Fiescki persuaded Edward and the rebels to
appoint representatives to meet under his chairmanship and under the protection
of the Church to try to thrash out terms. Edward said he would wait until 1
November, but if no agreement were reached by then the siege would begin again.
A deal was finally struck at the very last minute, on 31 October. The
agreement, soon dubbed “the Dictum of Kenilworth” proved to be the template by
which peace was made by all the rebels and the king. It was subscribed to by
Ferrers of Derby from his prison cell.
Under the terms of the Dictum of Kenilworth,
the rebels were to be restored to their titles and estates on condition that
they paid a hefty fine. Those who had supported the rebellion without marching
to war had to pay a fine equivalent to twice the annual income from their
estates. Those who had gone to war had to pay five times their annual income,
Leaders, such as Derby, had to pay seven times. The money had to be paid
immediately and since no medieval nobleman had that sort of money lying about
it meant that the rebels had to borrow the money to pay their fines. The loans
were then paid back over coming years out of the rents and other income.

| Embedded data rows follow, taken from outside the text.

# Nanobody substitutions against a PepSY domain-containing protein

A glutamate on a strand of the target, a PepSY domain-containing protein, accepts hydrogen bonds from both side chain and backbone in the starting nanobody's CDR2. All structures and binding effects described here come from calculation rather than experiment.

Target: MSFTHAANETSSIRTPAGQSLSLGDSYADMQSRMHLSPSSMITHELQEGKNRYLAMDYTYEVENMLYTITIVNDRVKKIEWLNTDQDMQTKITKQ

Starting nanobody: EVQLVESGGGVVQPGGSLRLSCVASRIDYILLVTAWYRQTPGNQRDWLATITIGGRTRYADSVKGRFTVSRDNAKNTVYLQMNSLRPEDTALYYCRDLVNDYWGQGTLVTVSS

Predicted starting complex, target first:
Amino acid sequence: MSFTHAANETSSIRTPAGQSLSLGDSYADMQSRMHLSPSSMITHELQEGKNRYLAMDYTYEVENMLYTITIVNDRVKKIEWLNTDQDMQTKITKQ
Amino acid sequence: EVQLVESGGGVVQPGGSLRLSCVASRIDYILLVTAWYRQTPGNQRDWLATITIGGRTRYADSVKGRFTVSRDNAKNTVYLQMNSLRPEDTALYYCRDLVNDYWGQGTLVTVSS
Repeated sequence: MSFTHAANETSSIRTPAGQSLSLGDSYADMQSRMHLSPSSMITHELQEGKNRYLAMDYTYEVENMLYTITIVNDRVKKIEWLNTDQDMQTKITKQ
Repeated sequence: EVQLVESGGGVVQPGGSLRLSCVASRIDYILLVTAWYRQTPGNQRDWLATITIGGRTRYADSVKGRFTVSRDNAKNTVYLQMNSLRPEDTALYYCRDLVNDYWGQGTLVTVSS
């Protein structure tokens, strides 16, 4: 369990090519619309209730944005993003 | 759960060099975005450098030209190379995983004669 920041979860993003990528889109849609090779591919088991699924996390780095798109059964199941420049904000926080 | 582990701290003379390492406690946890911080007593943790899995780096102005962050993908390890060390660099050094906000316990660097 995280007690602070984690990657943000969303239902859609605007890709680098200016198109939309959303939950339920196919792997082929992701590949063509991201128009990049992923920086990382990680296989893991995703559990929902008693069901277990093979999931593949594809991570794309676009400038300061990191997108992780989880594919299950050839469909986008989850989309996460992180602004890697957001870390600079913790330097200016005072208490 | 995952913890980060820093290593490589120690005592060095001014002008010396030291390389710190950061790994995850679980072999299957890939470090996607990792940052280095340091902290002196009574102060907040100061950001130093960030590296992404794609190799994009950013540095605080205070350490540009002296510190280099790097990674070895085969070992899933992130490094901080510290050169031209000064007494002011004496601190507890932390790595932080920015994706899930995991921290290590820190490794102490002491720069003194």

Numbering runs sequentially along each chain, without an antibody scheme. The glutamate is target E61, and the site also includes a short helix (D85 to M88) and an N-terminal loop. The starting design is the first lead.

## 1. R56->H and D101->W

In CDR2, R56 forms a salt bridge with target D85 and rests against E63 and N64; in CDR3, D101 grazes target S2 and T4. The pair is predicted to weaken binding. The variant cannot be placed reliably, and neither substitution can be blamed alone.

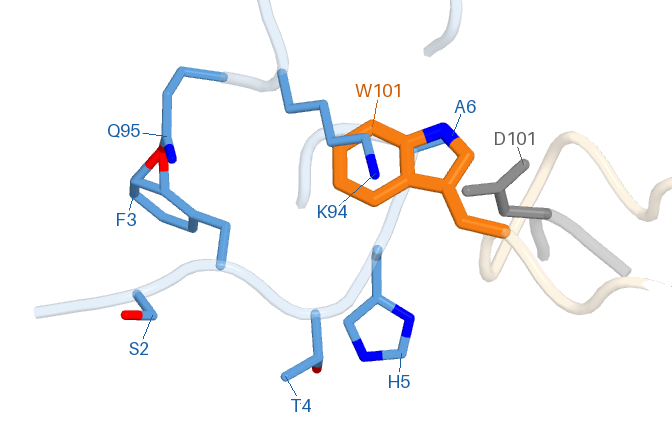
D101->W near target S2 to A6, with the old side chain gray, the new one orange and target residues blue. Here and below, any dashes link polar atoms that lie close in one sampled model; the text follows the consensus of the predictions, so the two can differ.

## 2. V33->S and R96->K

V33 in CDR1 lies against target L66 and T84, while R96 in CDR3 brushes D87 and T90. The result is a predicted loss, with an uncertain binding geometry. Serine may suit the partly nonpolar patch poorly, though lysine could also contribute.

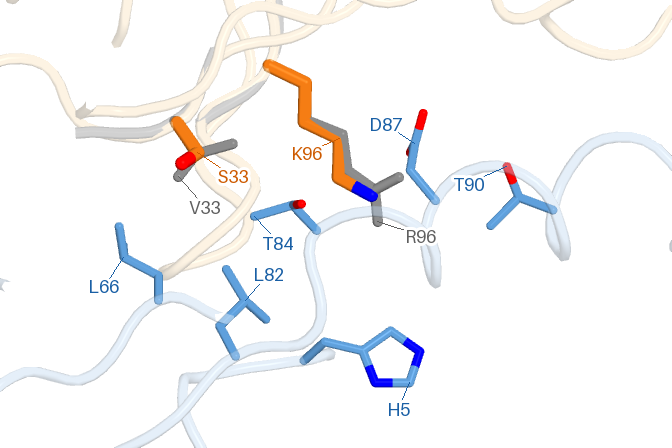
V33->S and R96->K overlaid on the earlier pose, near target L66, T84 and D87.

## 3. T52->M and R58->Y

It was a clever agreement on Edward’s part,
but only one section of the overall peace deal. Edward was wise enough to
recognise his father’s faults and had some sympathy with the aims of the
rebels, though not with their means. He also knew that he would soon be king
himself and that he would have to rule over these people. By imposing on the rebels
a hefty fine he allowed them to keep their dignity, titles and estates - all
the things that made life worth living for a medieval nobleman - but condemned
them to years of penury. So long as the former rebels were paying over a large
proportion of their income to repay the debts, they would not have enough money
left to fund a rebellion.
Edward also made sure that many of the demands
of the rebels were met once the fighting was over. Parliament met regularly,
the king was subject to the law of the land and nobles were given a prominent
role in the affairs of state. He laid the foundations that made England a
united and powerful kingdom for more than a century, when another foolish king
made a mess of things.
Derby agreed to the Dictum of Kenilworth, but
he was not to enjoy its benefits. Prince Edmund kidnapped him and held him
prisoner until he had agreed to hand over his lands. Edmund then used the
estates as collatoral to raise funds to recruit an army and take it on crusade
to the Holy Land. When Derby got free, Edmund had gone. Derby spent most of the
rest of his life trying to get his lands back. He tried legal actions and he
tried grabbing them by force, but it was not to be. In 1275 he managed to get
back his mother’s dowry lands on the grounds that they had been left in trust
to Derby’s children and so did not really belong to him and could not be
confiscated. After Derby’s death in 1279 his widow extracted a cash payment
from Edmund in lieu of some other estates.